• Try it: From the records that follow, give the number of lines that include the word "little", with no further words.

====== Material for the task

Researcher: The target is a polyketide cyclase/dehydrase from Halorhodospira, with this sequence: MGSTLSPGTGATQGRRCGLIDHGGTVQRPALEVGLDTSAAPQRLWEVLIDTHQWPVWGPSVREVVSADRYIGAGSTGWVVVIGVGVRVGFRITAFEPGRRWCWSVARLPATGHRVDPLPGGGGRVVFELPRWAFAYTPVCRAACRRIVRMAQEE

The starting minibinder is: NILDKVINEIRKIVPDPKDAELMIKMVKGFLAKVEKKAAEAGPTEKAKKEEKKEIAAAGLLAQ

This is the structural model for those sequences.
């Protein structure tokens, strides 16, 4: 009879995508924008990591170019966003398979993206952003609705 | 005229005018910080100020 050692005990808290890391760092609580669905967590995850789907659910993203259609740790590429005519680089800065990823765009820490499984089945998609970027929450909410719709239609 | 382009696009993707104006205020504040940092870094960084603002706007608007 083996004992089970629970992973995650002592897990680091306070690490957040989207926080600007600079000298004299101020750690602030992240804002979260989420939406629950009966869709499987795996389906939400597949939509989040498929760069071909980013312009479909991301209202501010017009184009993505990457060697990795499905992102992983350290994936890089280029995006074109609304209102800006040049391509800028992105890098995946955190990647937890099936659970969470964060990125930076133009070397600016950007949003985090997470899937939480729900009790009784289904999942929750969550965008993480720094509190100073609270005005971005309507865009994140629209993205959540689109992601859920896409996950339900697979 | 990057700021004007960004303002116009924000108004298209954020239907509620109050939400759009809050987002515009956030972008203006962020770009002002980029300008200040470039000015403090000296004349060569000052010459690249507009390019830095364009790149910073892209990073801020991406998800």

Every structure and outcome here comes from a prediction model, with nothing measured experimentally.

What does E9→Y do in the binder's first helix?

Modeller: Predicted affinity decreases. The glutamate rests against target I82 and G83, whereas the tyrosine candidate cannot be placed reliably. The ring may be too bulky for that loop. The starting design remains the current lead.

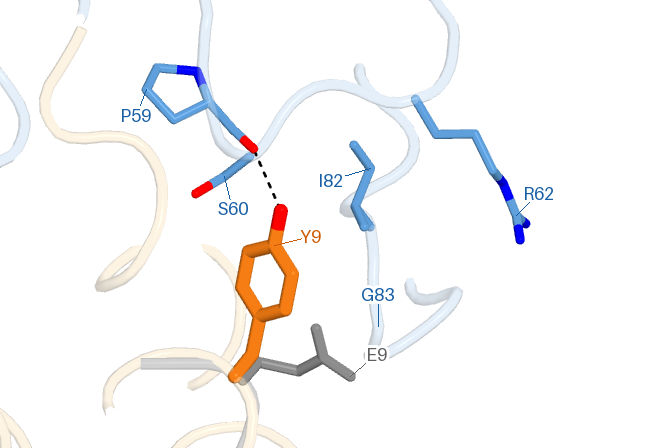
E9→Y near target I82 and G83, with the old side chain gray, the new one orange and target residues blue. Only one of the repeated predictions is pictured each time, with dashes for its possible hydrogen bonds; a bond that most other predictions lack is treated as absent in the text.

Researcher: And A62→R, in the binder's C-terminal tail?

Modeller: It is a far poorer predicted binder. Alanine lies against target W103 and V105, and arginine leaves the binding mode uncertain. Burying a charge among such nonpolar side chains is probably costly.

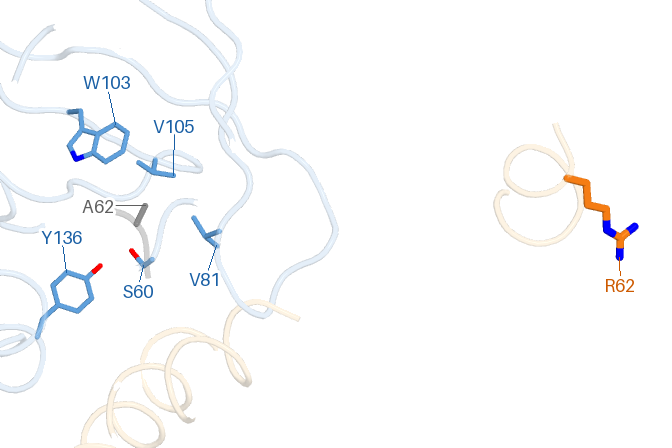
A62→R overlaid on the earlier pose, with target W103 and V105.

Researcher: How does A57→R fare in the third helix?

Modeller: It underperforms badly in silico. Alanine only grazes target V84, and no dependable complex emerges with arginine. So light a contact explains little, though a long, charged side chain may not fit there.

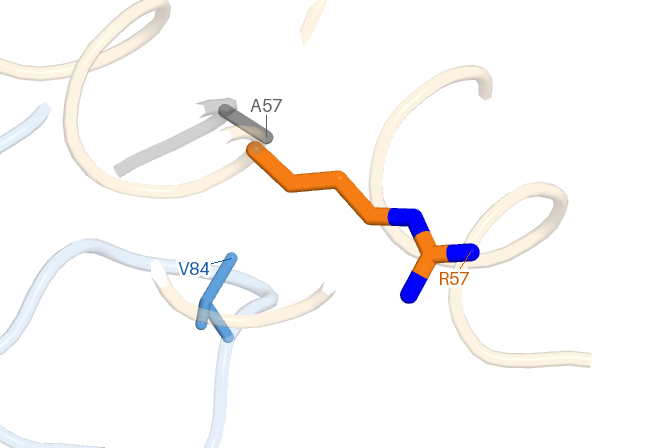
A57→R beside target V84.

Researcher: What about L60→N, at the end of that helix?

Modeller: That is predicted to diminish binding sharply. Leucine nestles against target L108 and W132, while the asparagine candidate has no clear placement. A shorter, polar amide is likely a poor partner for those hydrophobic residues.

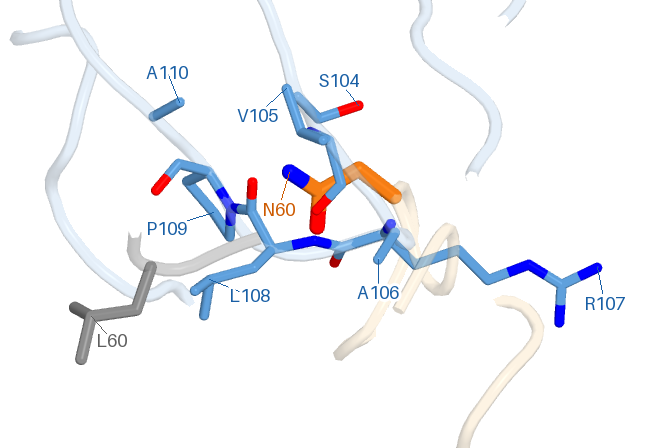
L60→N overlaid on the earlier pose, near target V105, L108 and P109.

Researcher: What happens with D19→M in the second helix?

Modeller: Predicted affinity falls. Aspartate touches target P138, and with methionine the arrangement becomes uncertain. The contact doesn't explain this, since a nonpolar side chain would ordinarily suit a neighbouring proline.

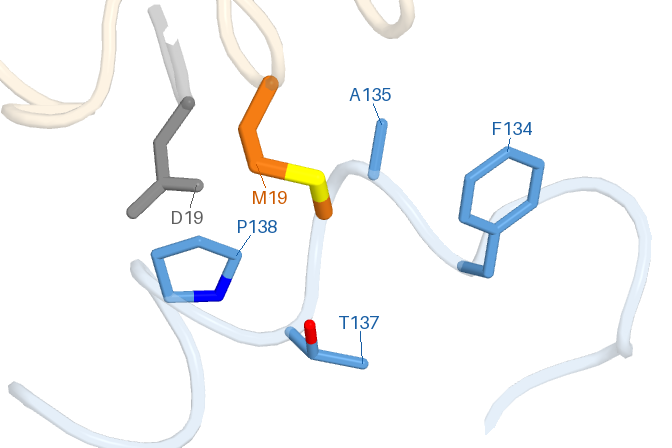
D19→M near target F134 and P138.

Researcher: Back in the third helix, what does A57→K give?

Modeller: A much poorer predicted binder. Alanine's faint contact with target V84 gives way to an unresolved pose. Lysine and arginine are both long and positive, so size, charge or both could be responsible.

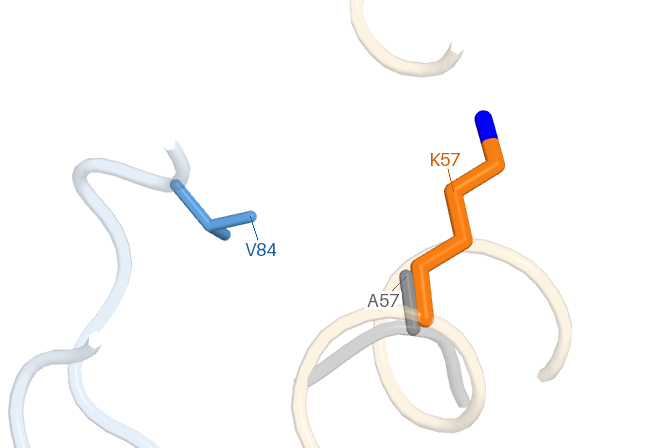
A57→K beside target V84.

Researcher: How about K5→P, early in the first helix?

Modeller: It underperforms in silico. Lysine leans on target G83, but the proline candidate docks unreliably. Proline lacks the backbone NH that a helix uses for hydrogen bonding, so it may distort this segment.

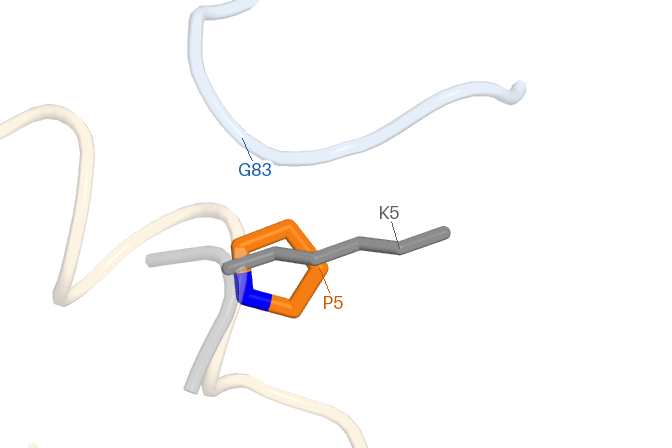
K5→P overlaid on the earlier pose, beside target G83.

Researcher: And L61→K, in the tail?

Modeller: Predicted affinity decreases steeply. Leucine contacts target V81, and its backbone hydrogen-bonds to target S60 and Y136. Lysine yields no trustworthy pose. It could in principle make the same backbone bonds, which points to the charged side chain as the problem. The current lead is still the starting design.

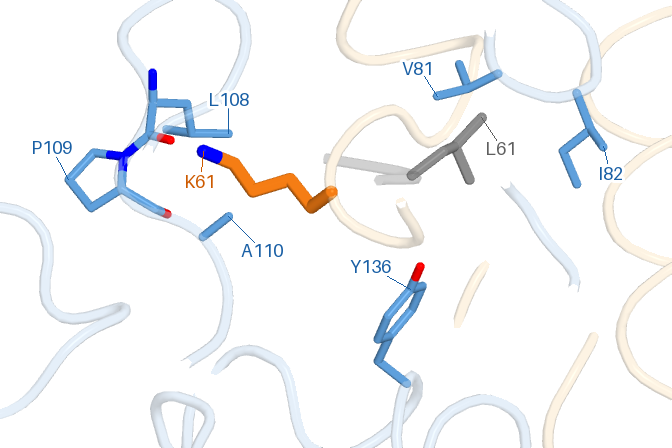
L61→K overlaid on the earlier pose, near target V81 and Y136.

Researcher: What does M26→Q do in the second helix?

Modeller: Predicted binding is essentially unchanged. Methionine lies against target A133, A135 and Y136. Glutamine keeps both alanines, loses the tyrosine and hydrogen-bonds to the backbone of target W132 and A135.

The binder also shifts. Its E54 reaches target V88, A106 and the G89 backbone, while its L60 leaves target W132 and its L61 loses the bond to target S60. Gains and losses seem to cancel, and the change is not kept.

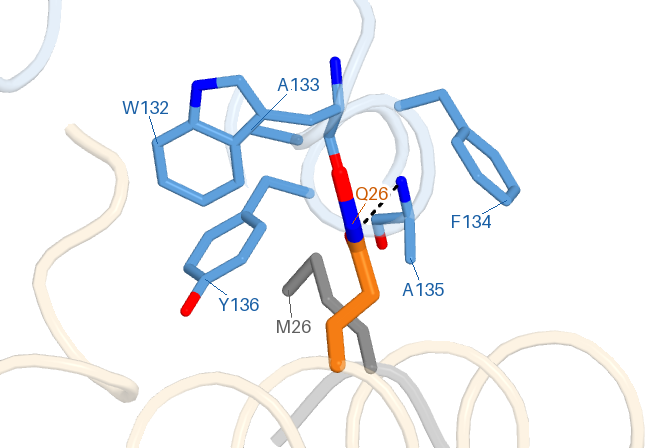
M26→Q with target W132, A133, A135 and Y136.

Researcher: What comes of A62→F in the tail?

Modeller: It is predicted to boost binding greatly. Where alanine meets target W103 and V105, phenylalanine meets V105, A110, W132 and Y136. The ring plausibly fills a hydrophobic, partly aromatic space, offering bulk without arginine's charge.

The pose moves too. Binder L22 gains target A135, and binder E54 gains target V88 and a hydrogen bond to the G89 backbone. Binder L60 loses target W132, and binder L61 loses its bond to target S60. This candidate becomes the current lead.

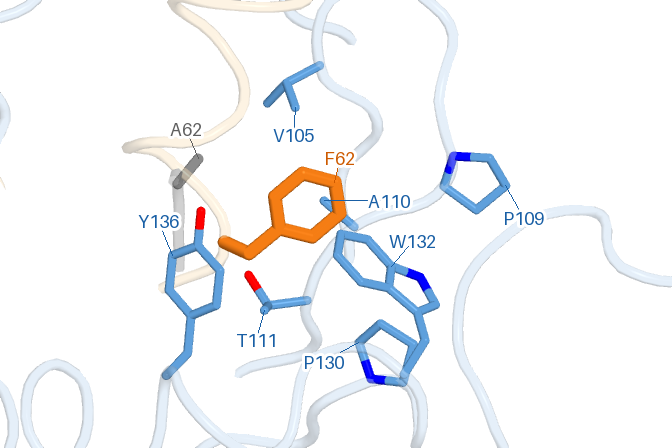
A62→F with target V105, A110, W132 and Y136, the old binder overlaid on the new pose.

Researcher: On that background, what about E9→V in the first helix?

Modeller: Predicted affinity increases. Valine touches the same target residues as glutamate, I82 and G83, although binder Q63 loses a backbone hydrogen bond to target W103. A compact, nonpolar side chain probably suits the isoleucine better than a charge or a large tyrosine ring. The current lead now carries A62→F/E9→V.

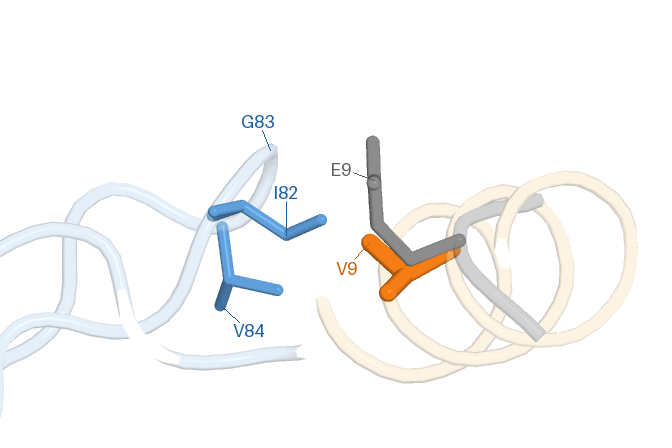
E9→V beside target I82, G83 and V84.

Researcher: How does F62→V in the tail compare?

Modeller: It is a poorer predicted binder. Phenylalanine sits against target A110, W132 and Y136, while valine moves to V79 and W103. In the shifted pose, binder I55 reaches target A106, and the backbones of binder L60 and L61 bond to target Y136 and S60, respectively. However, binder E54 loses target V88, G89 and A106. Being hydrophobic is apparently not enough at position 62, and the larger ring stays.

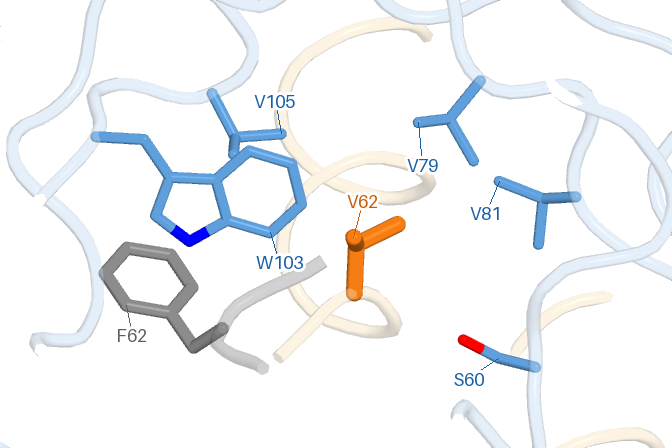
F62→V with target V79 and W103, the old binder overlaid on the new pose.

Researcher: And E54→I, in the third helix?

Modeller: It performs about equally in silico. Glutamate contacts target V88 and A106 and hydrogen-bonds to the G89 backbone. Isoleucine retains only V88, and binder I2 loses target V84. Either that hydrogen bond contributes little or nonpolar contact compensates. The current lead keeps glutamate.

============

• Task response: 2